- [EXERCISE]: Would you retype the listing word for word, skipping its pictures?

- [SUPPLIED INFORMATION]:

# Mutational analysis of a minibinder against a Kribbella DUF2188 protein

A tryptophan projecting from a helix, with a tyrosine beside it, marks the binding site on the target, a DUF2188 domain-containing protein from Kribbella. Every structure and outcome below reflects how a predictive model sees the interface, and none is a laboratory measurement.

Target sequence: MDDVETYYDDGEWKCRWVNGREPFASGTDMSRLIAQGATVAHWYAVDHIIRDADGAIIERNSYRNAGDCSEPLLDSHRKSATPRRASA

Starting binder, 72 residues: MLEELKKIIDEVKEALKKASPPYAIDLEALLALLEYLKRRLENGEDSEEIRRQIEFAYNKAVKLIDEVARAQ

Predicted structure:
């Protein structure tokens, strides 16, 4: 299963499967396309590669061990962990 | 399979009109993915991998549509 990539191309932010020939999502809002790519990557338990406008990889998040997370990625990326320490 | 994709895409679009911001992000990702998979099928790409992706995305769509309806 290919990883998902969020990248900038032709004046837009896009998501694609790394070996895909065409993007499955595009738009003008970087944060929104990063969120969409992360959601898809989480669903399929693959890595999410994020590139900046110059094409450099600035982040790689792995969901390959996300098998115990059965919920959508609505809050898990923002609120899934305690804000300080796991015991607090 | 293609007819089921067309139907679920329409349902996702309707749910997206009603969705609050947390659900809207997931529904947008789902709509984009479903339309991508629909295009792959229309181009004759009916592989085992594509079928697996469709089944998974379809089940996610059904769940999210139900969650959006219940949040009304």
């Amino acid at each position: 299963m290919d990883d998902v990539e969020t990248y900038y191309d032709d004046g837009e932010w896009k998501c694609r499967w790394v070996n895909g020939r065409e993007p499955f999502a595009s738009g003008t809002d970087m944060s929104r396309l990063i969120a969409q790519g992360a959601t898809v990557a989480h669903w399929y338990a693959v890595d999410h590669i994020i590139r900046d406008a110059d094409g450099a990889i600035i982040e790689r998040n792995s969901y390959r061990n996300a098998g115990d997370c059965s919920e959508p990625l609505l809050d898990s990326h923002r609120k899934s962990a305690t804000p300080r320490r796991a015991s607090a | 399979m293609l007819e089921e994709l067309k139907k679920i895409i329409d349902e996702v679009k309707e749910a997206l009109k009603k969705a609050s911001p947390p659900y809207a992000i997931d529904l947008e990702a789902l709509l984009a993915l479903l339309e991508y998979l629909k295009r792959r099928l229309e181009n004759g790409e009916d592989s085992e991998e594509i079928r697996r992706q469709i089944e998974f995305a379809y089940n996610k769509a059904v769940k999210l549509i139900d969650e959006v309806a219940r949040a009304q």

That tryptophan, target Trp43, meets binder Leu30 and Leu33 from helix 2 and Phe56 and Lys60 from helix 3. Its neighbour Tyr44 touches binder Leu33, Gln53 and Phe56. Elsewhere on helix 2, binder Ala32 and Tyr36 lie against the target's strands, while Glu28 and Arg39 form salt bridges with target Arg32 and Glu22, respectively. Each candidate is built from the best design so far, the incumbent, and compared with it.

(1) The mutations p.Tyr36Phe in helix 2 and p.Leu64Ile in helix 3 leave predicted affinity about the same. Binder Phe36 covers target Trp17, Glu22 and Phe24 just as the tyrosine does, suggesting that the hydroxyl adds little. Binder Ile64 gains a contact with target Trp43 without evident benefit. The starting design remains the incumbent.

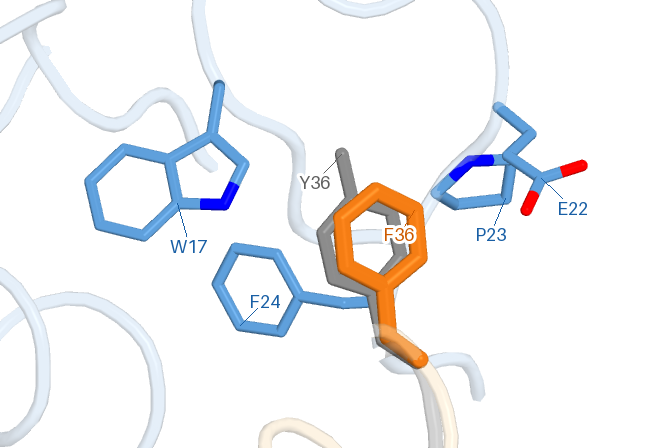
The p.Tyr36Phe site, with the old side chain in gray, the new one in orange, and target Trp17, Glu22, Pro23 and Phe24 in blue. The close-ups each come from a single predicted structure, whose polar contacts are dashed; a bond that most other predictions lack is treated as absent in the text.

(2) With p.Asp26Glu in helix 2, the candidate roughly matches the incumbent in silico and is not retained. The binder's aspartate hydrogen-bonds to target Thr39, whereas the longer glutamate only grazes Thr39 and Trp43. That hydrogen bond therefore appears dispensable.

- [RESULT]:
# Mutational analysis of a minibinder against a Kribbella DUF2188 protein

A tryptophan projecting from a helix, with a tyrosine beside it, marks the binding site on the target, a DUF2188 domain-containing protein from Kribbella. Every structure and outcome below reflects how a predictive model sees the interface, and none is a laboratory measurement.

Target sequence: MDDVETYYDDGEWKCRWVNGREPFASGTDMSRLIAQGATVAHWYAVDHIIRDADGAIIERNSYRNAGDCSEPLLDSHRKSATPRRASA

Starting binder, 72 residues: MLEELKKIIDEVKEALKKASPPYAIDLEALLALLEYLKRRLENGEDSEEIRRQIEFAYNKAVKLIDEVARAQ

Predicted structure:
């Protein structure tokens, strides 16, 4: 299963499967396309590669061990962990 | 399979009109993915991998549509 990539191309932010020939999502809002790519990557338990406008990889998040997370990625990326320490 | 994709895409679009911001992000990702998979099928790409992706995305769509309806 290919990883998902969020990248900038032709004046837009896009998501694609790394070996895909065409993007499955595009738009003008970087944060929104990063969120969409992360959601898809989480669903399929693959890595999410994020590139900046110059094409450099600035982040790689792995969901390959996300098998115990059965919920959508609505809050898990923002609120899934305690804000300080796991015991607090 | 293609007819089921067309139907679920329409349902996702309707749910997206009603969705609050947390659900809207997931529904947008789902709509984009479903339309991508629909295009792959229309181009004759009916592989085992594509079928697996469709089944998974379809089940996610059904769940999210139900969650959006219940949040009304």
């Amino acid at each position: 299963m290919d990883d998902v990539e969020t990248y900038y191309d032709d004046g837009e932010w896009k998501c694609r499967w790394v070996n895909g020939r065409e993007p499955f999502a595009s738009g003008t809002d970087m944060s929104r396309l990063i969120a969409q790519g992360a959601t898809v990557a989480h669903w399929y338990a693959v890595d999410h590669i994020i590139r900046d406008a110059d094409g450099a990889i600035i982040e790689r998040n792995s969901y390959r061990n996300a098998g115990d997370c059965s919920e959508p990625l609505l809050d898990s990326h923002r609120k899934s962990a305690t804000p300080r320490r796991a015991s607090a | 399979m293609l007819e089921e994709l067309k139907k679920i895409i329409d349902e996702v679009k309707e749910a997206l009109k009603k969705a609050s911001p947390p659900y809207a992000i997931d529904l947008e990702a789902l709509l984009a993915l479903l339309e991508y998979l629909k295009r792959r099928l229309e181009n004759g790409e009916d592989s085992e991998e594509i079928r697996r992706q469709i089944e998974f995305a379809y089940n996610k769509a059904v769940k999210l549509i139900d969650e959006v309806a219940r949040a009304q």

That tryptophan, target Trp43, meets binder Leu30 and Leu33 from helix 2 and Phe56 and Lys60 from helix 3. Its neighbour Tyr44 touches binder Leu33, Gln53 and Phe56. Elsewhere on helix 2, binder Ala32 and Tyr36 lie against the target's strands, while Glu28 and Arg39 form salt bridges with target Arg32 and Glu22, respectively. Each candidate is built from the best design so far, the incumbent, and compared with it.

(1) The mutations p.Tyr36Phe in helix 2 and p.Leu64Ile in helix 3 leave predicted affinity about the same. Binder Phe36 covers target Trp17, Glu22 and Phe24 just as the tyrosine does, suggesting that the hydroxyl adds little. Binder Ile64 gains a contact with target Trp43 without evident benefit. The starting design remains the incumbent.

The p.Tyr36Phe site, with the old side chain in gray, the new one in orange, and target Trp17, Glu22, Pro23 and Phe24 in blue. The close-ups each come from a single predicted structure, whose polar contacts are dashed; a bond that most other predictions lack is treated as absent in the text.

(2) With p.Asp26Glu in helix 2, the candidate roughly matches the incumbent in silico and is not retained. The binder's aspartate hydrogen-bonds to target Thr39, whereas the longer glutamate only grazes Thr39 and Trp43. That hydrogen bond therefore appears dispensable.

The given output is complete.